DESCRIPTION (provided by applicant): A Novel Method of Nanoparticle Delivery to Brain by Targeting Ec-gp96 ABSTRACT The blood brain barrier (BBB) is composed of brain microvascular endothelial cells connected each other with tight junction molecules thereby, making the barrier impermeable to toxins, bacteria, viruses, and other unwanted substance from blood. This specific characteristic feature of the BBB along with efflux pumps prevents the delivery of therapeutic compound to treat brain diseases. Although, several methods have been identified to target the central nervous system for drug delivery, non-specificity is a major problem with these strategies. One of the critical challenges in drug development is the delivery of drugs to the central nervous system (CNS) across the BBB. E. coli studies by Nemani group, performed using both an in vitro model of human brain microvascular endothelial cells and in newborn mice, have been used to identified a BBB specific receptor, Ec-gp96 to which E. coli K1, a meningitis causing bacterium binds and enters the brain. This interaction occurs between outer membrane protein A of E. coli and Ec-gp96 for binding to and entry of the BBB. The computer modeling studies of OmpA-Ec-gp96 interaction by Goddard group have predicted several compounds compatible with the binding to Ec-gp96. Of these several have been shown to be effective in preventing the binding of OmpA of E. coli with Ec-gp6 and thus inhibiting the invasion of the bacteria in HBMEC. This has identified for the first time small molecule ligands for Ec-gp96. Furthermore, Davis group has developed CDP nanoparticles to deliver drugs or other payloads to treat cancers and some of the methods are being tested in Phase I and Phase II clinical trials.

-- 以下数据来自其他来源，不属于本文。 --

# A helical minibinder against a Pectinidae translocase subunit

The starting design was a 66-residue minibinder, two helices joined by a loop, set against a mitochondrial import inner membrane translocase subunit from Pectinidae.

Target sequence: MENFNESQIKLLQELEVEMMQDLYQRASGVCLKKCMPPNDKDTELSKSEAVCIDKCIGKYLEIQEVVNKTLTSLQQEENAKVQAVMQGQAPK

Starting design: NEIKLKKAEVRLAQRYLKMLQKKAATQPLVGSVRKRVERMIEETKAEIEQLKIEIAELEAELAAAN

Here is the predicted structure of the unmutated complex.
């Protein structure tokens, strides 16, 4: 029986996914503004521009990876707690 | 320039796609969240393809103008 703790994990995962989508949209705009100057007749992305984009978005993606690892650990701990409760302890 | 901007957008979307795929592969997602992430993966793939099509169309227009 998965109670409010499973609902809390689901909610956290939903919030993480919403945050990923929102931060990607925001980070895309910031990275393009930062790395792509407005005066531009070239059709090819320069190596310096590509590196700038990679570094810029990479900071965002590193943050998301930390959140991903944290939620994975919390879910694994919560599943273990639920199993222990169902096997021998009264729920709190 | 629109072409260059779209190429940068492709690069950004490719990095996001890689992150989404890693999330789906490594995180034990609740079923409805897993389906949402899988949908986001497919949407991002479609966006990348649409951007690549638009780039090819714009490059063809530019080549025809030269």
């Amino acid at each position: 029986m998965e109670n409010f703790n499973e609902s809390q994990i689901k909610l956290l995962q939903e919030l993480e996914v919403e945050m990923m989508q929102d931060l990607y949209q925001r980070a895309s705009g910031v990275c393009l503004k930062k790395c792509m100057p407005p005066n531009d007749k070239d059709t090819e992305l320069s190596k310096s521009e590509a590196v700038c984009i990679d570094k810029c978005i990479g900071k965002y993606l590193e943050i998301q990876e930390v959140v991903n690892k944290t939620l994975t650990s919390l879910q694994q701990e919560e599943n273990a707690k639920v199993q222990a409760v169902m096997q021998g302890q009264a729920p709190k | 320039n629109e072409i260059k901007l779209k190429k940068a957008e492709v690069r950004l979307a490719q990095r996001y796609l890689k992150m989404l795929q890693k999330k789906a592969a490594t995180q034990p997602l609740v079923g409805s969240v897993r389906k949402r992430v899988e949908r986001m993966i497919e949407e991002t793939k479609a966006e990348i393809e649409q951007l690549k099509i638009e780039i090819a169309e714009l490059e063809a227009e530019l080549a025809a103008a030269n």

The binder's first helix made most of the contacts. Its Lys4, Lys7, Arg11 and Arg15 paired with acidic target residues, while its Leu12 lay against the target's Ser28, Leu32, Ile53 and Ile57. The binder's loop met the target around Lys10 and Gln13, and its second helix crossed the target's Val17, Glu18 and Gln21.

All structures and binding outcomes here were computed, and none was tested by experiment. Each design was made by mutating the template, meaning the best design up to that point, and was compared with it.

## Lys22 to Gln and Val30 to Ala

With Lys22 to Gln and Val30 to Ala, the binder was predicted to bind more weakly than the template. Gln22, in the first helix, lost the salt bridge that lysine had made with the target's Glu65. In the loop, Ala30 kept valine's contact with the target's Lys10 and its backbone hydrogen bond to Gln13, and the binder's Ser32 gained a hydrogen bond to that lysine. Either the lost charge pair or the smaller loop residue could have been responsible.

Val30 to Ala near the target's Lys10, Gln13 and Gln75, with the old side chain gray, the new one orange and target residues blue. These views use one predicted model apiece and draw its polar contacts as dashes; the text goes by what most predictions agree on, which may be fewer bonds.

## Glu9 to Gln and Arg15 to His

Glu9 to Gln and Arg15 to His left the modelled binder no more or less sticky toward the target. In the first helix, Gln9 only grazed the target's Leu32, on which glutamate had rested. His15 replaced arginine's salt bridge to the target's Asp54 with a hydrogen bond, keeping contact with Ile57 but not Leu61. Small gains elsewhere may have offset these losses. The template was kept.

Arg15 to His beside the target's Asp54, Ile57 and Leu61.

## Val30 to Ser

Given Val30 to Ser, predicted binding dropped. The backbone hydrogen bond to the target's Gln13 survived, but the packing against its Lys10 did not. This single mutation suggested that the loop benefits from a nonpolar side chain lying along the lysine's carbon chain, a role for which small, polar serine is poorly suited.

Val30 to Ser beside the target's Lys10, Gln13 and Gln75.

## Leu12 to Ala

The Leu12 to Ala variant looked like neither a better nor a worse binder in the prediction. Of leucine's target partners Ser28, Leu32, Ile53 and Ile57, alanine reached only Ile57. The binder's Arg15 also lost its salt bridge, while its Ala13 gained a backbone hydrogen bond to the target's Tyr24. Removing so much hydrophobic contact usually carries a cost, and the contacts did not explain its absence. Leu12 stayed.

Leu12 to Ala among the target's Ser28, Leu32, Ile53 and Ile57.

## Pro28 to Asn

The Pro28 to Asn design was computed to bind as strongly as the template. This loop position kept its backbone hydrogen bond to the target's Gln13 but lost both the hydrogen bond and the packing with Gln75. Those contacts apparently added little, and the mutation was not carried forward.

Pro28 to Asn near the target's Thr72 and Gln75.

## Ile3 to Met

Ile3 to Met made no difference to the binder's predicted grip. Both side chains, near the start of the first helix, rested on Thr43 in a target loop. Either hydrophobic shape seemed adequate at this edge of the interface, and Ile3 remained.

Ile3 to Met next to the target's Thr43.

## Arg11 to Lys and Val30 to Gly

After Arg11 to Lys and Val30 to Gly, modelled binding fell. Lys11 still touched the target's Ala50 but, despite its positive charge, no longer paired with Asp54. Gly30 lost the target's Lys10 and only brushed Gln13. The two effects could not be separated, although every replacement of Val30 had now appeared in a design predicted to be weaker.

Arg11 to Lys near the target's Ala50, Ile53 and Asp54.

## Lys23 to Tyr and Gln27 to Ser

These exciting experimental results set the stage for this proposal which will design Ec-gp96 targeting ligands and conjugate them to nanoparticles to develop a delivery system specifically targeting the blood-brain barrier. PUBLIC HEALTH RELEVANCE: This proposal is aimed at designing ligands targeting a protein only found in the cells lining the blood-brain barrier, that will be used to make a drug-delivery system based on nanoparticles to specifically deliver drugs into the brain.

描述（由申请人提供）：通过靶向Ec-gp 96将纳米颗粒递送至脑的新方法摘要血脑屏障（BBB）由通过紧密连接分子彼此连接的脑微血管内皮细胞组成，从而使屏障对毒素、细菌、病毒和来自血液的其它不需要的物质不可渗透。 BBB的这种特定特征沿着外排泵阻止治疗化合物的递送以治疗脑疾病。 尽管已经确定了几种靶向中枢神经系统的药物递送方法，但非特异性是这些策略的主要问题。 药物开发中的关键挑战之一是通过BBB将药物递送至中枢神经系统（CNS）。 E. 利用人脑微血管内皮细胞的体外模型和新生小鼠进行的Nemani组的大肠杆菌研究已经用于鉴定BBB特异性受体Ec-gp 96，E. 大肠杆菌K1，一种引起脑膜炎的细菌结合并进入大脑。 这种相互作用发生在E. coli和Ec-gp 96用于结合并进入BBB。 戈达德小组对OmpA-Ec-gp 96相互作用的计算机模拟研究预测了几种与Ec-gp 96结合相容的化合物。 其中有几种已被证明能有效地阻止大肠杆菌OmpA的结合。 大肠杆菌与Ec-gp 6共转染HBMEC，从而抑制细菌的侵袭。 这是第一次鉴定Ec-gp 96的小分子配体。 此外，戴维斯集团已经开发出CDP纳米颗粒来输送药物或其他有效载荷来治疗癌症，其中一些方法正在I期和II期临床试验中进行测试。 这些令人兴奋的实验结果为该提案奠定了基础，该提案将设计Ec-gp 96靶向配体并将其与纳米颗粒结合，以开发特异性靶向血脑屏障的递送系统。 公共卫生关系：该提案旨在设计针对仅在血脑屏障内衬细胞中发现的蛋白质的配体，该配体将用于制造基于纳米颗粒的药物递送系统，以将药物特异性递送到大脑中。